The organization of precariously working people requires non-company-based spaces for the fight against social atomization and isolation, particularly to encourage a necessary exchange of experiences. What can we learn from which struggles? How can we organize ourselves? How can we collaborate internationally? In the U.S., union Workers Centers have been successfully created in city districts. These are spaces of communication and of mutual respect, offering more than just a replacement of the company meeting place. This is an approach we should consider here, although we can hardly hope for the participation of the German unions - not as long as their politics are oriented towards the regulation and support of national, regional or company-based competition, towards the securing of industrial location, and towards the propogation of the lie that full-employment would appear if (non-) wage labor costs were adjusted properly. It is precisely this argument that is currently being used to force more and more people to accept any job offer. The expansion of the E.U. to the East has brought itinerant workers and immigrants more into the unions’ field of vision, although some union officials have reacted repressively in terms of exclusion and denunciation.

It is becoming downright urgent to share our experiences, and to connect and spread the isolated, successful modes of organization and struggle of precarious workers. It is at the intersection of “precarious occupation and (legal as well as) illegal migration” that it is crucial for those affected to attain greater legal security and a strengthened capacity for resistance – without having or wanting to resort to rigid, classical organizational and regulative forms. There is no returning to stable employment conditions. It is time to give up the unrealistic goal of full employment along with its fixation on (wage) labor.

It is from this perspective that ever more associations of precarious workers, immigrants and the unemployed are demanding non-restrictive regulation – in other words, security and rights without a retraction of the flexibility of their way of life. [4] At the same time they want security in every phase of life, i.e. an unconditional basic income.

Although they still to a large degree “fetishize work,” ever greater numbers of union leftists are accepting this demand. The undogmatic among them are increasingly seeking out new coalitions and alliances with the unemployed and immigrants. The recognition of the heterogeneity of the people involved and their needs can be the first step towards necessary new forms of action.

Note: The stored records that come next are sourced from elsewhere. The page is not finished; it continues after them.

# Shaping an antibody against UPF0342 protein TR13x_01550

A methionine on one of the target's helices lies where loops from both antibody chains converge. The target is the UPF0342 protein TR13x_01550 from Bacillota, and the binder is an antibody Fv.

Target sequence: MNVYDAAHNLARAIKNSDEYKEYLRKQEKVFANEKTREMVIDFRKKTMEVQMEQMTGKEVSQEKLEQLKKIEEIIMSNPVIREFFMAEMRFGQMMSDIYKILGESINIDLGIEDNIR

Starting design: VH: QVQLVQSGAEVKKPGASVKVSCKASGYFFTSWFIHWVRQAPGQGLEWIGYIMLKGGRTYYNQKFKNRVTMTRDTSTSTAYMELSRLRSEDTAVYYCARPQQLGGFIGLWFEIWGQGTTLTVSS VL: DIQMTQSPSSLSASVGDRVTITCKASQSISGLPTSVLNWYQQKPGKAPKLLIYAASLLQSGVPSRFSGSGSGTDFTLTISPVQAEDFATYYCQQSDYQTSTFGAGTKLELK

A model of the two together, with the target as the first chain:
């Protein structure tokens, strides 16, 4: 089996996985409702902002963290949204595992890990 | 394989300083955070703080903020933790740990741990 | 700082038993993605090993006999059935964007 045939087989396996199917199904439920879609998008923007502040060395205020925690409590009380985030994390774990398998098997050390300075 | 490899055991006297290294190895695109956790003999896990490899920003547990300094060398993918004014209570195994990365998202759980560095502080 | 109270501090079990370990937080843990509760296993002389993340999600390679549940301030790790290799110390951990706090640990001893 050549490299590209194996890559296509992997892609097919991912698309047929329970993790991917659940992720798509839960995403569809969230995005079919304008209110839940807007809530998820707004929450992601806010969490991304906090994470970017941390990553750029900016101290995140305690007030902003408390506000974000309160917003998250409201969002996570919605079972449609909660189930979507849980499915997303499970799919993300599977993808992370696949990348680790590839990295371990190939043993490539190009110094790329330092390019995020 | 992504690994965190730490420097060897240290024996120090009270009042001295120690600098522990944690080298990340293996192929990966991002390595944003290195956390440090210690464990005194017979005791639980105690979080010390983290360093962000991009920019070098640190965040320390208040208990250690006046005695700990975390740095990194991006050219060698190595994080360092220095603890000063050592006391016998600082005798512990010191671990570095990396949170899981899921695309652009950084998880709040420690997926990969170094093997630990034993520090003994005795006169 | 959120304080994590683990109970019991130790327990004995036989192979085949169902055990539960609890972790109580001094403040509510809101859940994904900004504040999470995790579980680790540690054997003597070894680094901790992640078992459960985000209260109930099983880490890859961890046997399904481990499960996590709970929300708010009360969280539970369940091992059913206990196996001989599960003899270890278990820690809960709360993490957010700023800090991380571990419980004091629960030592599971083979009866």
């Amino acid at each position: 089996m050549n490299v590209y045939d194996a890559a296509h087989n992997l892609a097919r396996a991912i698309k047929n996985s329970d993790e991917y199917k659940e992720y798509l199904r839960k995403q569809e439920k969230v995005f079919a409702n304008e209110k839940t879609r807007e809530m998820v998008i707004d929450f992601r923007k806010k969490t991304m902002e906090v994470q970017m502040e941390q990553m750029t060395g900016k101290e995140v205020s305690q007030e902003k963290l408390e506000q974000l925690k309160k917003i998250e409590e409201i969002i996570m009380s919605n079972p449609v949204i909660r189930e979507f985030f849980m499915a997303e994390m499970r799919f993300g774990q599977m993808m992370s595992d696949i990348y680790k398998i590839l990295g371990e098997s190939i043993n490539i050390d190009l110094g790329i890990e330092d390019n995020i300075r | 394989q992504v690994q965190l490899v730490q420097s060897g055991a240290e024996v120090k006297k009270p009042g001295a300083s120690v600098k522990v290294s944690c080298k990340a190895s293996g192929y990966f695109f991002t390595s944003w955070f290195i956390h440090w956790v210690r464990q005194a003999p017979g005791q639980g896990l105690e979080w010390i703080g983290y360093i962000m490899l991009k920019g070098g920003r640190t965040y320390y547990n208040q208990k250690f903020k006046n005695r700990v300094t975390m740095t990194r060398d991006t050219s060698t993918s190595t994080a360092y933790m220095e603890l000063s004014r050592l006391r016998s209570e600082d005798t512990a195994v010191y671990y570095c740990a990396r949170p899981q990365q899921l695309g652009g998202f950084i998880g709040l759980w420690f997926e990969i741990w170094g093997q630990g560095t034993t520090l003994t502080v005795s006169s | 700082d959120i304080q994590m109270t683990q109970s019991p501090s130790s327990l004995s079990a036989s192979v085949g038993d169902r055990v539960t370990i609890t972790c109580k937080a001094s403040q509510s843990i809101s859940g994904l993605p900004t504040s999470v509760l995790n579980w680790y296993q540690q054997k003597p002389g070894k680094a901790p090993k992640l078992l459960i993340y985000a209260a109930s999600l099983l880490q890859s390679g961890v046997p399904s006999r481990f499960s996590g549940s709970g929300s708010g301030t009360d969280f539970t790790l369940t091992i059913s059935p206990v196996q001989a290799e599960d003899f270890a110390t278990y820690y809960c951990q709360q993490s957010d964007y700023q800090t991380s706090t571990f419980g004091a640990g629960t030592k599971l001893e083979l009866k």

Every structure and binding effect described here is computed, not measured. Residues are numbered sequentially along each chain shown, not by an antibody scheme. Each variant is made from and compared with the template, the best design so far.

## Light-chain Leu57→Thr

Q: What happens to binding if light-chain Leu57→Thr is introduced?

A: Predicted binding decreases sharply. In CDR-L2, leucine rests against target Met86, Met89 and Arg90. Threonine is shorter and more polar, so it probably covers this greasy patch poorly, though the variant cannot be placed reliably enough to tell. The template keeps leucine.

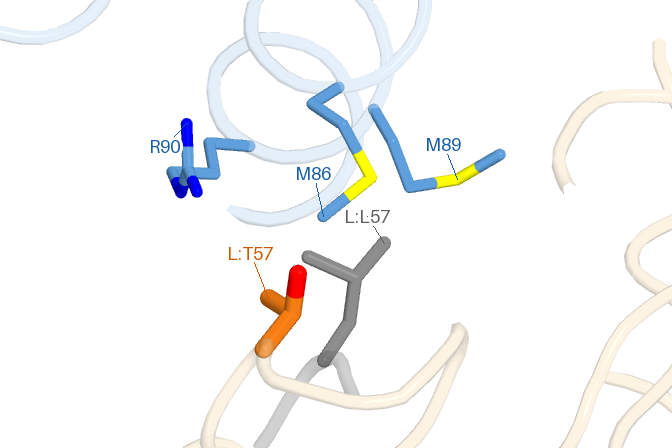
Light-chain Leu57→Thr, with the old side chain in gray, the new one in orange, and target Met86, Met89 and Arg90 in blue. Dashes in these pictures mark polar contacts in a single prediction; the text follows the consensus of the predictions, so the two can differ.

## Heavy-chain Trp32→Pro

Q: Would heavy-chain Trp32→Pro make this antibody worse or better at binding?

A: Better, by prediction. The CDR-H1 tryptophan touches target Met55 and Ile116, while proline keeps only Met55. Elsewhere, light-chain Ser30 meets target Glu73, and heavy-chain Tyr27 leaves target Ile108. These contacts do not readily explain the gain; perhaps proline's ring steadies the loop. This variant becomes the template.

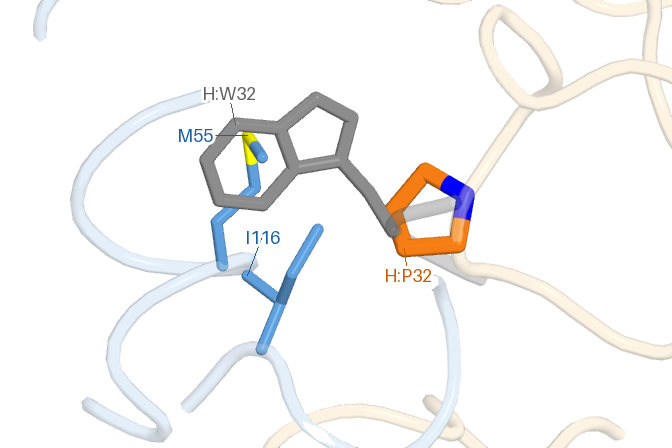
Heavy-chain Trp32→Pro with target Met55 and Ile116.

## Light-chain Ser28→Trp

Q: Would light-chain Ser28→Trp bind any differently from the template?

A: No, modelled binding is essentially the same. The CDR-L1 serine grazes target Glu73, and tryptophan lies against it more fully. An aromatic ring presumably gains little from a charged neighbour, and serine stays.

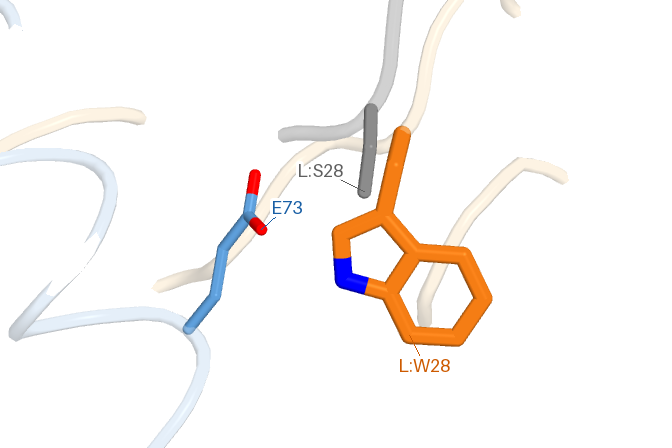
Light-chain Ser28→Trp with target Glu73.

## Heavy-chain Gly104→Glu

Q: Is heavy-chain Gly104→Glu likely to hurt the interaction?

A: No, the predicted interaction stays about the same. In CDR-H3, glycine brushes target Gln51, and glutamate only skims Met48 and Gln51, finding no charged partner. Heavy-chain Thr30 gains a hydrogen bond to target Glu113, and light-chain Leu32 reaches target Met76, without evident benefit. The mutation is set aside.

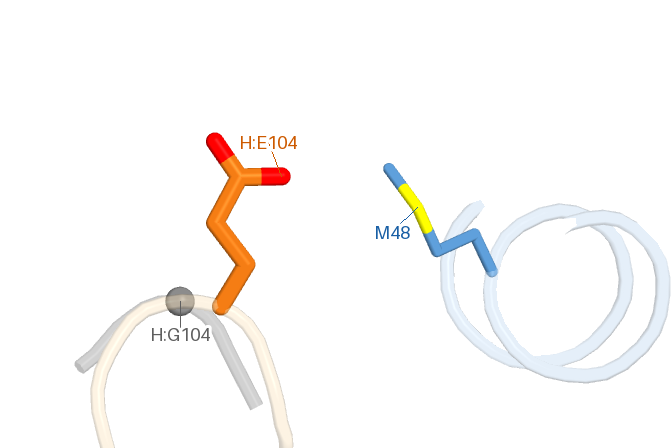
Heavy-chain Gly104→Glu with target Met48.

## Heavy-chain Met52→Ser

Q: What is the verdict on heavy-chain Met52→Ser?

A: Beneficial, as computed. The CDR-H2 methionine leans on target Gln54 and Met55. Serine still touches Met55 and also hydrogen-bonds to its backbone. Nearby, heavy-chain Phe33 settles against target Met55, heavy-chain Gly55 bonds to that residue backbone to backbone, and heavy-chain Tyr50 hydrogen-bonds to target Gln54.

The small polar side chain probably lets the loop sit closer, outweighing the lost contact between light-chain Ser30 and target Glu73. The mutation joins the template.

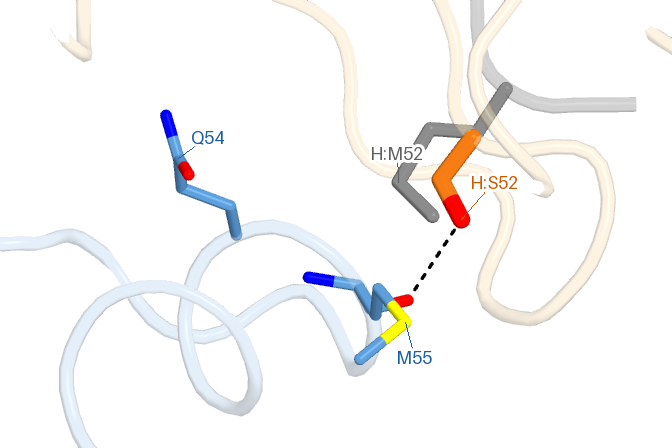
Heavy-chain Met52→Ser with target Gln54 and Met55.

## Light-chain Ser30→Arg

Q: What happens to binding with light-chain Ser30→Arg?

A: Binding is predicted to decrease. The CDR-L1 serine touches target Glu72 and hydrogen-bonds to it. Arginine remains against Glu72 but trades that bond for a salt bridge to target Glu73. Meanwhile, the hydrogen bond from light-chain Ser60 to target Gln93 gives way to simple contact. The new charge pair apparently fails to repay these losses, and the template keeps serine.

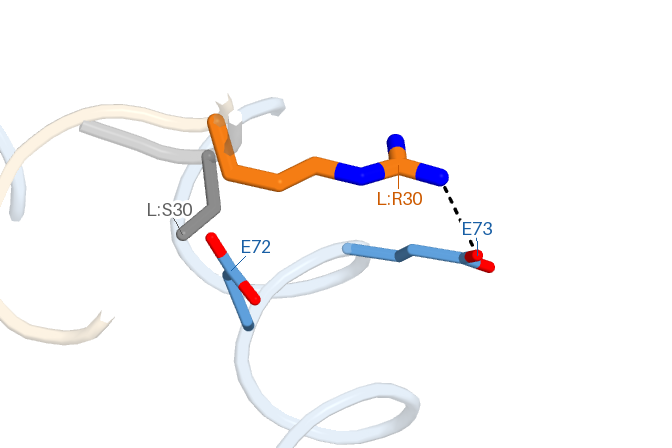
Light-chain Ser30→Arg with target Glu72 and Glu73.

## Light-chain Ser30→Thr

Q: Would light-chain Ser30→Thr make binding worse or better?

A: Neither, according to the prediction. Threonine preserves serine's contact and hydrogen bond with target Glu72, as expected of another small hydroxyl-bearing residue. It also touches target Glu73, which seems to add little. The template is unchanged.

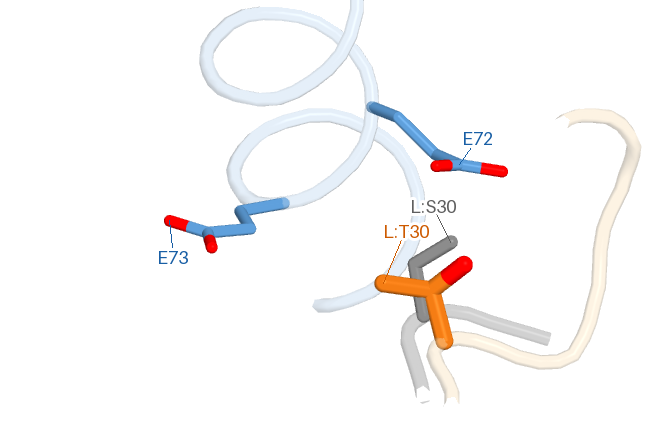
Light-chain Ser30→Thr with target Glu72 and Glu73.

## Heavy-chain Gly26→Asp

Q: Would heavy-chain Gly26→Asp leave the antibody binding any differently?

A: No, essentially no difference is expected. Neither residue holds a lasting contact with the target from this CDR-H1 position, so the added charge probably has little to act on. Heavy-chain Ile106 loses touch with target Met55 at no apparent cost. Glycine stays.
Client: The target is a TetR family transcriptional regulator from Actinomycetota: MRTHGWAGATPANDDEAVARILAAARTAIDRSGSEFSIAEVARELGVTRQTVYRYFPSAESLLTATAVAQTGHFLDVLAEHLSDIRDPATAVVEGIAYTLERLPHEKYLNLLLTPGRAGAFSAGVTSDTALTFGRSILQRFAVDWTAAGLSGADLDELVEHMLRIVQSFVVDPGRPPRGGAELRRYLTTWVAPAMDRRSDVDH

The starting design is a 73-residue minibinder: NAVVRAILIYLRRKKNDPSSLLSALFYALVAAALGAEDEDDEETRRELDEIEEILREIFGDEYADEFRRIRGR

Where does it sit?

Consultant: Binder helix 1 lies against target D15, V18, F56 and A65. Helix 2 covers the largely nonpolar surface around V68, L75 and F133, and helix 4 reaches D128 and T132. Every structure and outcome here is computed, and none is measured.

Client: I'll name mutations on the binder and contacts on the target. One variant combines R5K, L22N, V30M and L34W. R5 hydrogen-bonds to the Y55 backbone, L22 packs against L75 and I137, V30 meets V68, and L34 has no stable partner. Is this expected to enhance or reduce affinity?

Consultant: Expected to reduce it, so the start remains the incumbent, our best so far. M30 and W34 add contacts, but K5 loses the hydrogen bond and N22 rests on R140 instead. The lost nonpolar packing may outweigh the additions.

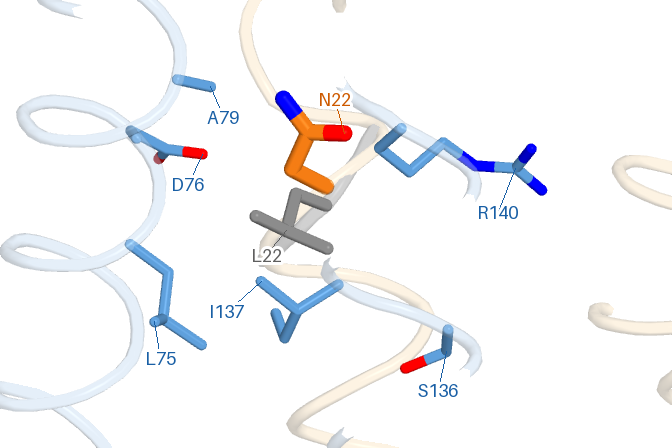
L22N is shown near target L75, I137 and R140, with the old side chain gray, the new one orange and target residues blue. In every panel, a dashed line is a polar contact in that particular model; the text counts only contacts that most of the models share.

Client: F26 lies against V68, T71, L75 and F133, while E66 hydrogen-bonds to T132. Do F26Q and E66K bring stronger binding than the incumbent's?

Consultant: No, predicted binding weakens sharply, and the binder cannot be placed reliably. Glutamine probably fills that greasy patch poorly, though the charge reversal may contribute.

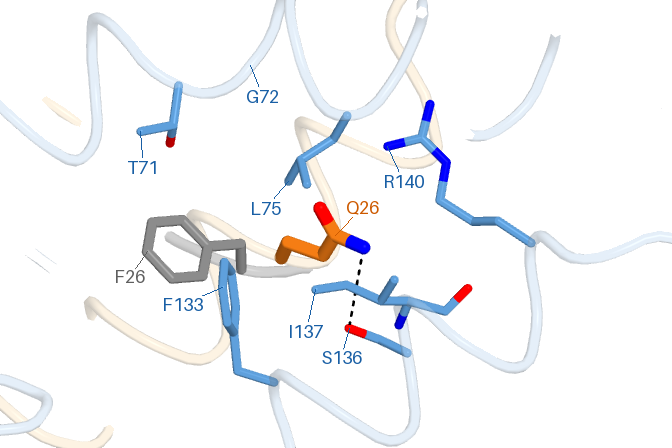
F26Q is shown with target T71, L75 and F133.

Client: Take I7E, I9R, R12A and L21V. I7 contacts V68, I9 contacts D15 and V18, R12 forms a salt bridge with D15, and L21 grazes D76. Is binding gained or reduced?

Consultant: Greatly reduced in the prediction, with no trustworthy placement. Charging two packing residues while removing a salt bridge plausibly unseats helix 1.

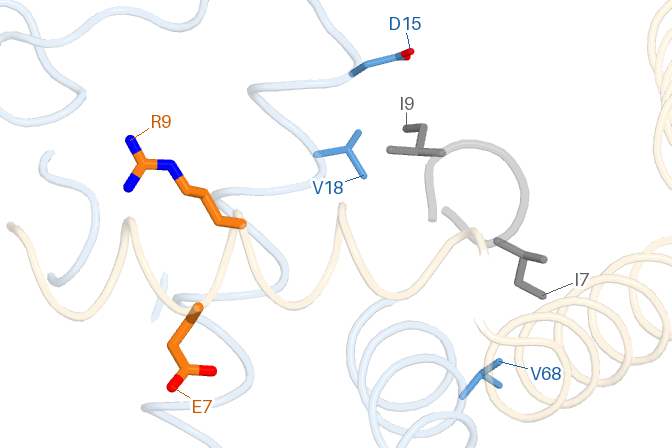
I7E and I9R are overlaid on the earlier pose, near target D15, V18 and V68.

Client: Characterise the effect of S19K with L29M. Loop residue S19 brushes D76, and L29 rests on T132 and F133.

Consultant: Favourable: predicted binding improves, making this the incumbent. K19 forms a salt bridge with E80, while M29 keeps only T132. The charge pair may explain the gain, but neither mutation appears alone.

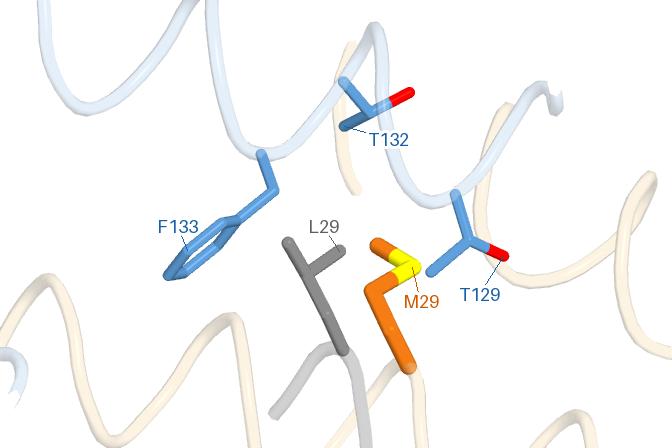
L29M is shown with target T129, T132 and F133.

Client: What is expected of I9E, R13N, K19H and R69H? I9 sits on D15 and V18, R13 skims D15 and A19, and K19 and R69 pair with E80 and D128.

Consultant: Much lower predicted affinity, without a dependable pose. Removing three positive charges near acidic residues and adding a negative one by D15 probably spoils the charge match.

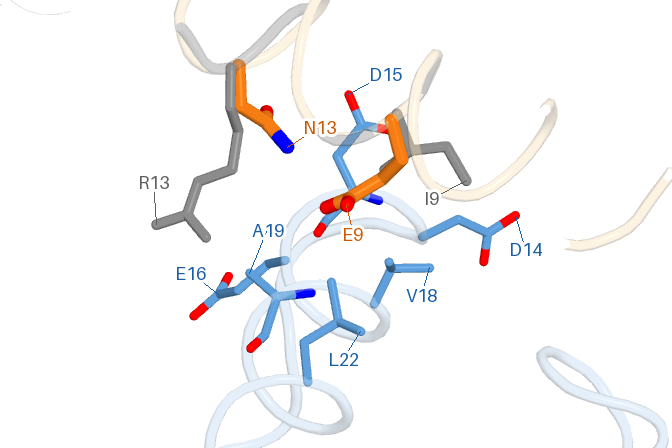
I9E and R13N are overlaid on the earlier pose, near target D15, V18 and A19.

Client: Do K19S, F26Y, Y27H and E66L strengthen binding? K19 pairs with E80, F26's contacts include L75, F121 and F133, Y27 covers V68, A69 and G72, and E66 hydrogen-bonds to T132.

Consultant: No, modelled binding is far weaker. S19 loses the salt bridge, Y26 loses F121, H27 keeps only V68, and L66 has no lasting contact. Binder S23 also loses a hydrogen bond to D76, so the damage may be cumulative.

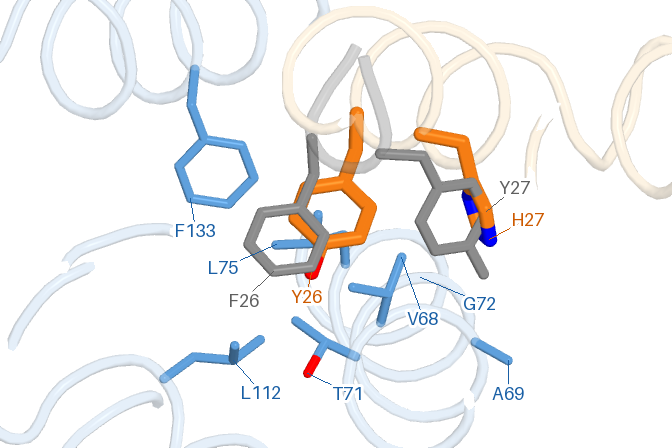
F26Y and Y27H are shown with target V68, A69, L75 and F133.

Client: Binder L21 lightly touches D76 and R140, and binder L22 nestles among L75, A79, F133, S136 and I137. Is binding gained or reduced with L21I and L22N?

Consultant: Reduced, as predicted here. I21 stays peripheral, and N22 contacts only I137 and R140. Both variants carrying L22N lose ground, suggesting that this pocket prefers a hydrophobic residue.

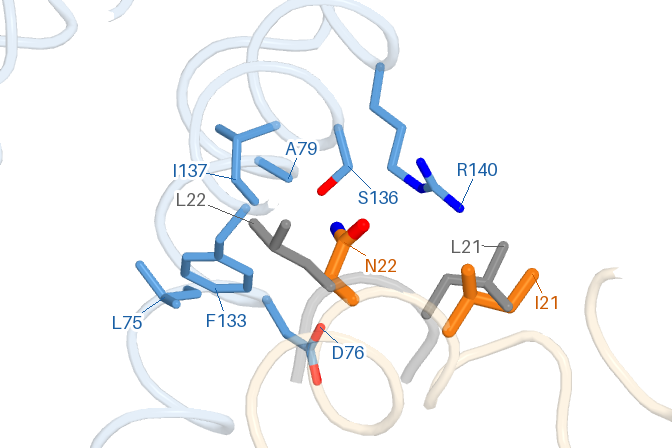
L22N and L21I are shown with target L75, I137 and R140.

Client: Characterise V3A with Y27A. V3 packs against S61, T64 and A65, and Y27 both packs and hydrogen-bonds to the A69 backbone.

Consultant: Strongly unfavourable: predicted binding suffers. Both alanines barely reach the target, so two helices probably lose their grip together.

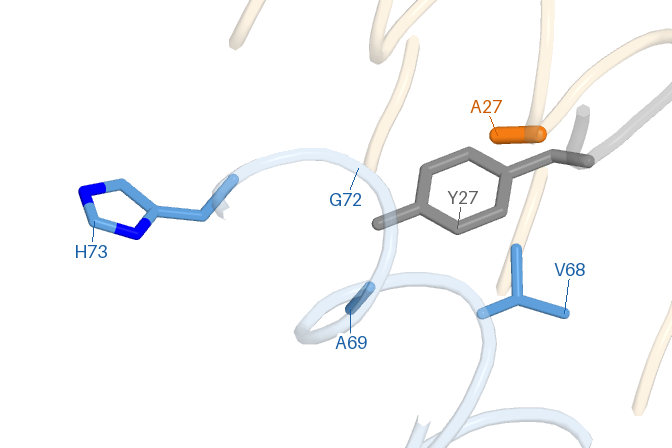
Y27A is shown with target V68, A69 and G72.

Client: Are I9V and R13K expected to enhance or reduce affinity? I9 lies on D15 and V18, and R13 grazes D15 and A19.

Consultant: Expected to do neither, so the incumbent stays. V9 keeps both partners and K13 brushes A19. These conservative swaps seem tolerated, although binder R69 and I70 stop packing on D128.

Isolated precarious workers not only need spaces for communication, but also forms of struggle that allow for a refusal in the face of pseudo-self-employment or social labor, and that overcome divisions and create solidarity without preempting diversity. The required broad alliance of precarious wage earners and those threatened by precariousness needs to formulate demands that look beyond capitalism, as well as taking up the positive aspects of unregulated work. In the long term we don’t need to demand a work place or take over the factory, but to practice new forms of production and distribution, as well as reproduction. It is also a matter of overcoming the separation between work and free time; a matter of a life of dignity and inalienable civil rights for everyone, globally. In the short term, we need to decide what battles we can fight together despite our heterogeneity, and how they can be employed towards long-term goals such as a collective reduction of work hours, a legally enforced minimum wage, an unconditional basic income, and the right to voluntary mobility and flexibility. These struggles need to be taken up as soon as possible.

Mag Wompel, Bochum, is an industrial sociologist and a free-lance journalist as well as the managing editor of LabourNet Germany http://www.labournet.de/


Translator’s note:

(1) A “Me Company”, the term given to government-subsidized business start-ups by the unemployed.

(2) Named for the Rhine River on whose banks the West German capital was located, the term refers to a market economy that makes use of economic success for the sake of social equality.

(3) A feminist initiative in Madrid, founded after the 2002 general strike in Spain, which was only addressed to the regular work force.

(4) Precarias a la Deriva call this “flexurity”.